**ABOUT THIS TASK**
Among the entries below, the lines from the one with "E37Y beside target" up to and including the one with "3. What follows" are to be restated exactly, without pictures.

**LISTED RECORDS**
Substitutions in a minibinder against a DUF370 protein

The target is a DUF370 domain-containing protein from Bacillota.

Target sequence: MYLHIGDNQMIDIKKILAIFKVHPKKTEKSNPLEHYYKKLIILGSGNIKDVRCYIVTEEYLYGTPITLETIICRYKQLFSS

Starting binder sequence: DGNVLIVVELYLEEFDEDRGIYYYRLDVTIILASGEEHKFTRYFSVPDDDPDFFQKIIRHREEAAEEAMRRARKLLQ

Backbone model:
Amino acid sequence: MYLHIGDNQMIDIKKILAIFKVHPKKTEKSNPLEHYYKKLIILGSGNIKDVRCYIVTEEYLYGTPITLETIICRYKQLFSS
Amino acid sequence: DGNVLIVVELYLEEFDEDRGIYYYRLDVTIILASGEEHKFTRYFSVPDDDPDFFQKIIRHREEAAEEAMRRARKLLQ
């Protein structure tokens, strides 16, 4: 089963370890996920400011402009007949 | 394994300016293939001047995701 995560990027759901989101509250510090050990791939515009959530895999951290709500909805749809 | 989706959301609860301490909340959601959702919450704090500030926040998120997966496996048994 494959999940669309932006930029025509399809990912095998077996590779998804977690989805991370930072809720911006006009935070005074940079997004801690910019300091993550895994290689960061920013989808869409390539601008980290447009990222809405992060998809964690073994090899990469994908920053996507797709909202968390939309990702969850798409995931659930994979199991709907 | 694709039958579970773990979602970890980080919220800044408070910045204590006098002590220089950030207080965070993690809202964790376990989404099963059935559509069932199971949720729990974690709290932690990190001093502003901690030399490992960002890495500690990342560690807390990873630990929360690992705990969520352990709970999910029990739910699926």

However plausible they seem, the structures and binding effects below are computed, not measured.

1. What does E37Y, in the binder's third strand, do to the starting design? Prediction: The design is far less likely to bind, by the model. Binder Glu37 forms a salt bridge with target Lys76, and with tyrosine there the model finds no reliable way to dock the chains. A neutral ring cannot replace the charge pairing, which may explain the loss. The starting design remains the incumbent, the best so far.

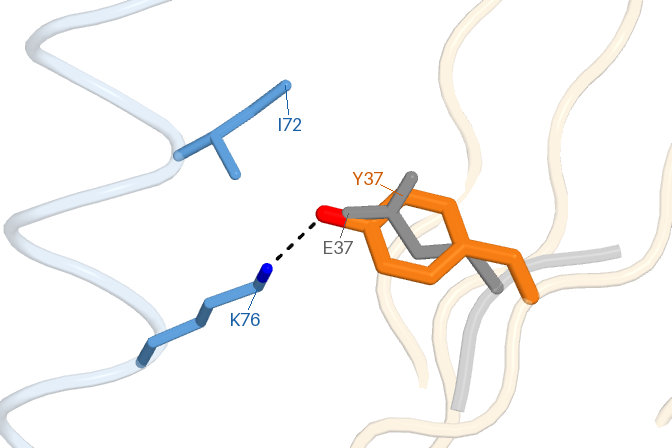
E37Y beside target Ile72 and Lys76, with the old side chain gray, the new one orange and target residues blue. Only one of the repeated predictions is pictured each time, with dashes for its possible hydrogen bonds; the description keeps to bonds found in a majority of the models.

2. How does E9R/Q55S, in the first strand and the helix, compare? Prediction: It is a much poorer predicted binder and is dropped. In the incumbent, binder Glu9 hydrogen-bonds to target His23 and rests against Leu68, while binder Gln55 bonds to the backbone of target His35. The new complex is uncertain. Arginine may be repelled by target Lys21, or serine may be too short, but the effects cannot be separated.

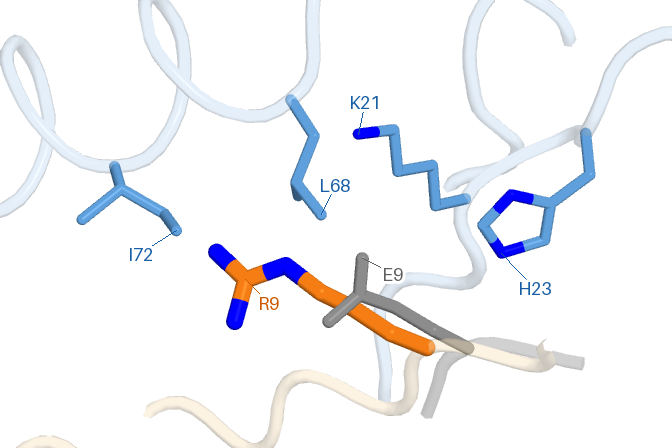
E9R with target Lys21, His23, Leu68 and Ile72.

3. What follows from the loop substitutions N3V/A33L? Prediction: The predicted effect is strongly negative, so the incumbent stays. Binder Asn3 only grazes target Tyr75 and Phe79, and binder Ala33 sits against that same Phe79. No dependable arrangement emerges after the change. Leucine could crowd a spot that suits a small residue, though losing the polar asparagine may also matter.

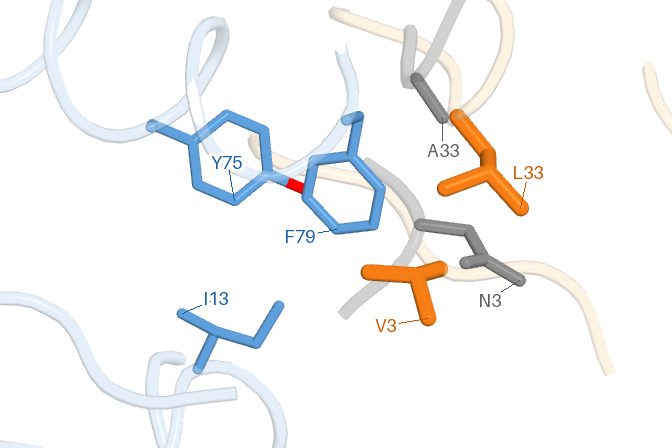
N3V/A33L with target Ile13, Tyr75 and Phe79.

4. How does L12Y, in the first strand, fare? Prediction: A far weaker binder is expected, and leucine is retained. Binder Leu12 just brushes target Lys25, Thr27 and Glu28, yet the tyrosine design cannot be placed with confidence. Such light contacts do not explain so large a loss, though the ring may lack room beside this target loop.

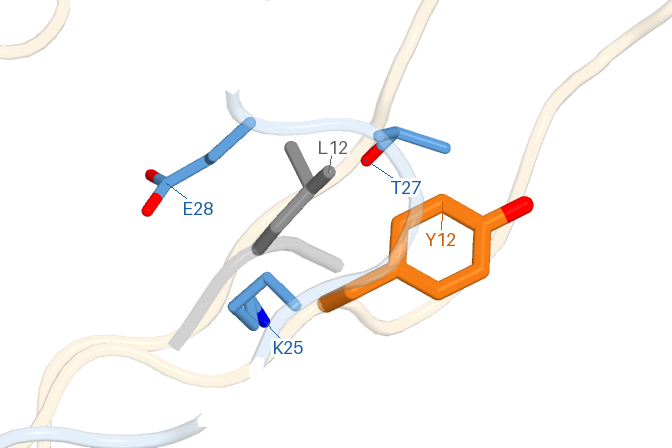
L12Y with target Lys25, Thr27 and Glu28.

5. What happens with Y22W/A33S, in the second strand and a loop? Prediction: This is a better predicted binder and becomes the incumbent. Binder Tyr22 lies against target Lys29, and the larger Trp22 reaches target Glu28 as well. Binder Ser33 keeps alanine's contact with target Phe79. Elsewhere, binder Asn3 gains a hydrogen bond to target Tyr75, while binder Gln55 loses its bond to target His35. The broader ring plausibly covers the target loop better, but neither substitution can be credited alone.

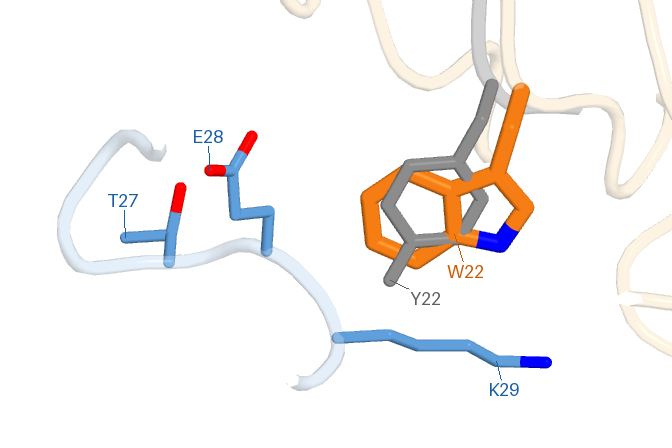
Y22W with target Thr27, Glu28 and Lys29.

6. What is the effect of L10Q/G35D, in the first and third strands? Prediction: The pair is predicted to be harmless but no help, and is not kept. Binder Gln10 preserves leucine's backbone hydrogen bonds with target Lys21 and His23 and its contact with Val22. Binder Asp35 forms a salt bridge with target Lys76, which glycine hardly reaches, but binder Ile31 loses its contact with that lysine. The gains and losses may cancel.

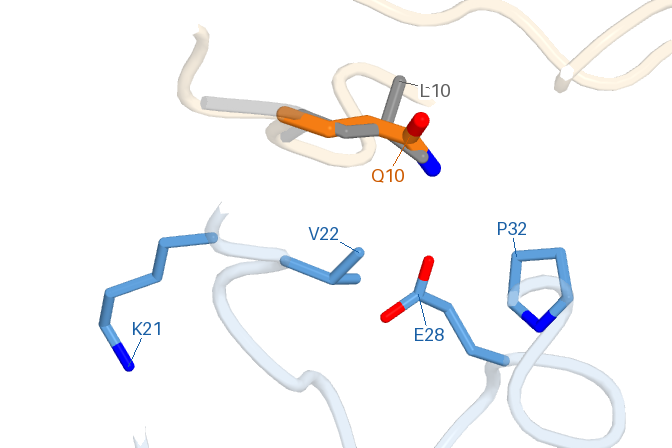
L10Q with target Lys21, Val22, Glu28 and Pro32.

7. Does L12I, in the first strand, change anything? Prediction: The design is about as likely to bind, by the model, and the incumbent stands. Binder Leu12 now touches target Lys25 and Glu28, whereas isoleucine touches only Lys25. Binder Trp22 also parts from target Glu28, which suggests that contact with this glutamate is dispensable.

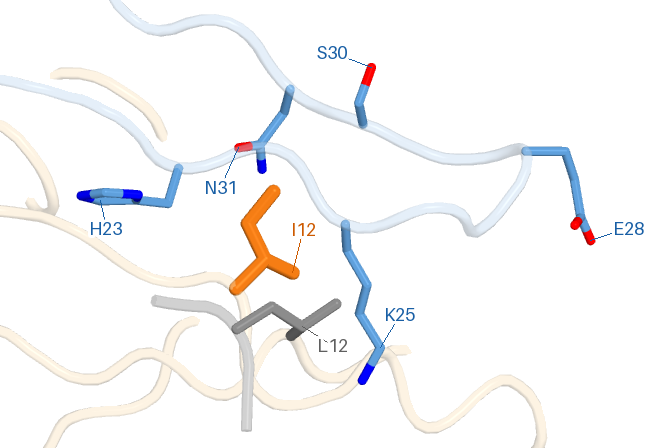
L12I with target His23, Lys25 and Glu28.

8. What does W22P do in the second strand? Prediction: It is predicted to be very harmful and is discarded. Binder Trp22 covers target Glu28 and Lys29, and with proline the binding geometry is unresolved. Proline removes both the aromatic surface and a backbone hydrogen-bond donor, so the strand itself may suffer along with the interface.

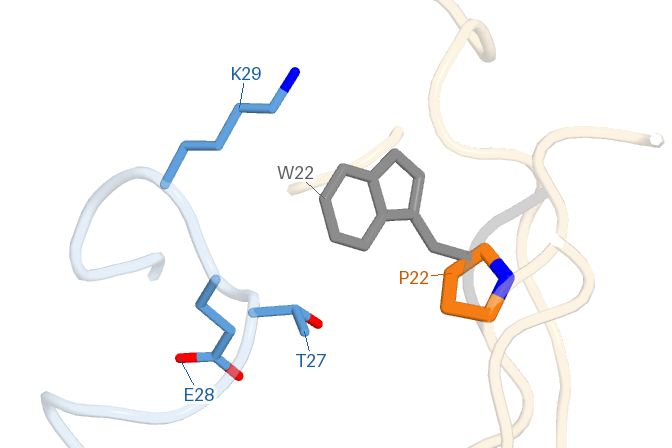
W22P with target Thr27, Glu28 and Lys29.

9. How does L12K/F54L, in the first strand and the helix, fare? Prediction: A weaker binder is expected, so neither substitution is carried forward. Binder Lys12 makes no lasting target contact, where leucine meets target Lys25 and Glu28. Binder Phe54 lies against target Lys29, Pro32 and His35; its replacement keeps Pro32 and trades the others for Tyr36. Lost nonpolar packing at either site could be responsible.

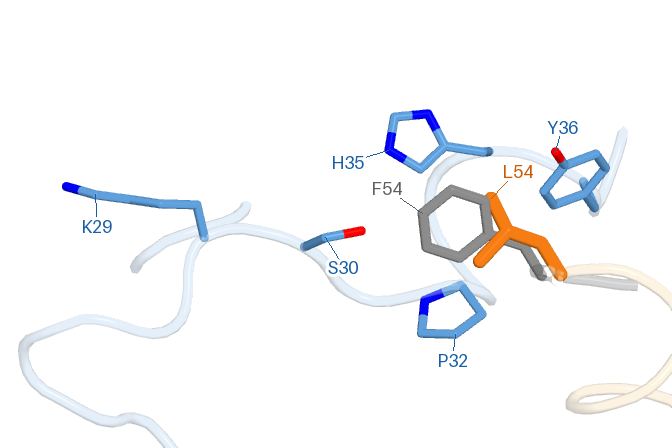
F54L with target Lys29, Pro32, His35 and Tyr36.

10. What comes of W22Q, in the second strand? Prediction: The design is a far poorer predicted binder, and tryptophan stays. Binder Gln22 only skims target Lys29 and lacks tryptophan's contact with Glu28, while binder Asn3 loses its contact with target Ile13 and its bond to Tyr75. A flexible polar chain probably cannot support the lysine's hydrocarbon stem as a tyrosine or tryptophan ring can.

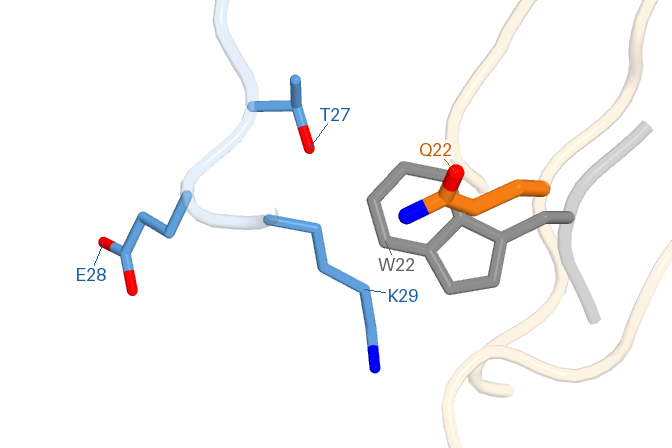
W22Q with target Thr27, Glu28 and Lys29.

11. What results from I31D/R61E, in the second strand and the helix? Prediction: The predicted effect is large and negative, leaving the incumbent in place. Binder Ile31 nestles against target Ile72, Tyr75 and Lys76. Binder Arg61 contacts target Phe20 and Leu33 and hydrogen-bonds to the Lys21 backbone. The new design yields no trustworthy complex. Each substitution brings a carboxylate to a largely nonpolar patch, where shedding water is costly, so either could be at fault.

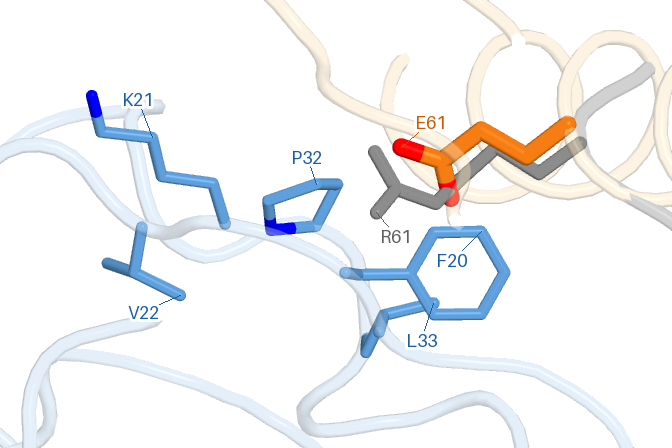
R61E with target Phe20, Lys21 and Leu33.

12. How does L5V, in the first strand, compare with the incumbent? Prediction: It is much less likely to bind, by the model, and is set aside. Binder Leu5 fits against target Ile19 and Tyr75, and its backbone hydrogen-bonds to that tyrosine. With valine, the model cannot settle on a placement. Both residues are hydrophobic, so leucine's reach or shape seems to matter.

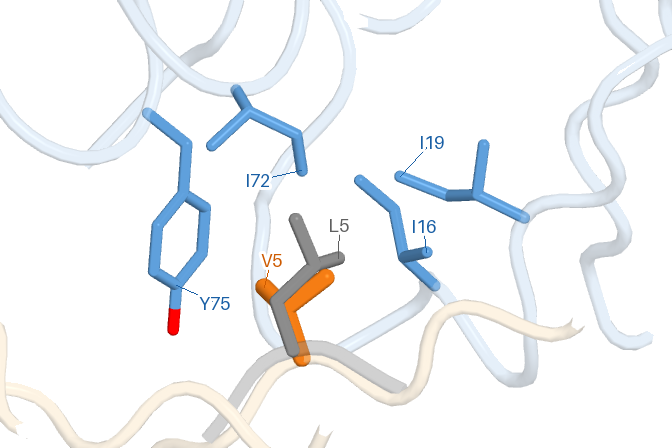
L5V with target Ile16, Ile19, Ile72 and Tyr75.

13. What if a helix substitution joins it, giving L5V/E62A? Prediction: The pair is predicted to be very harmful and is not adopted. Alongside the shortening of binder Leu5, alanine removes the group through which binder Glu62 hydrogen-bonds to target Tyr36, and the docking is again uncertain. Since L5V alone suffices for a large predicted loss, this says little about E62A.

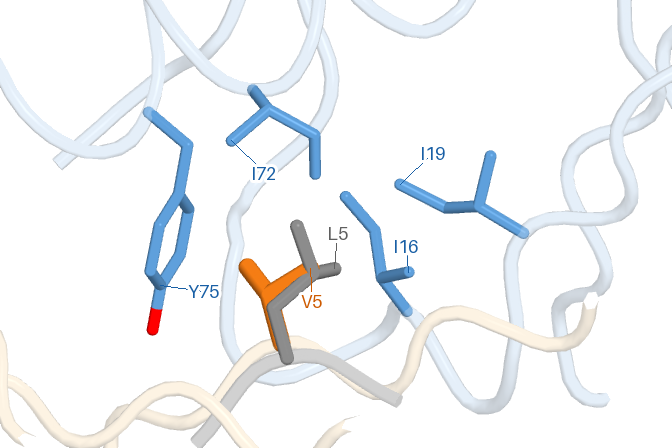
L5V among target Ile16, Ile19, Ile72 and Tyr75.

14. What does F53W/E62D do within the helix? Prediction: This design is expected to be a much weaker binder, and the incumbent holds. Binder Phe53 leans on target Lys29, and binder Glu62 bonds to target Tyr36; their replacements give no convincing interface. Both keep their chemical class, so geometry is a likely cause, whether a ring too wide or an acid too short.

**RESPONSE TO THE EXERCISE**
E37Y beside target Ile72 and Lys76, with the old side chain gray, the new one orange and target residues blue. Only one of the repeated predictions is pictured each time, with dashes for its possible hydrogen bonds; the description keeps to bonds found in a majority of the models.

2. How does E9R/Q55S, in the first strand and the helix, compare? Prediction: It is a much poorer predicted binder and is dropped. In the incumbent, binder Glu9 hydrogen-bonds to target His23 and rests against Leu68, while binder Gln55 bonds to the backbone of target His35. The new complex is uncertain. Arginine may be repelled by target Lys21, or serine may be too short, but the effects cannot be separated.

E9R with target Lys21, His23, Leu68 and Ile72.

3. What follows from the loop substitutions N3V/A33L? Prediction: The predicted effect is strongly negative, so the incumbent stays. Binder Asn3 only grazes target Tyr75 and Phe79, and binder Ala33 sits against that same Phe79. No dependable arrangement emerges after the change. Leucine could crowd a spot that suits a small residue, though losing the polar asparagine may also matter.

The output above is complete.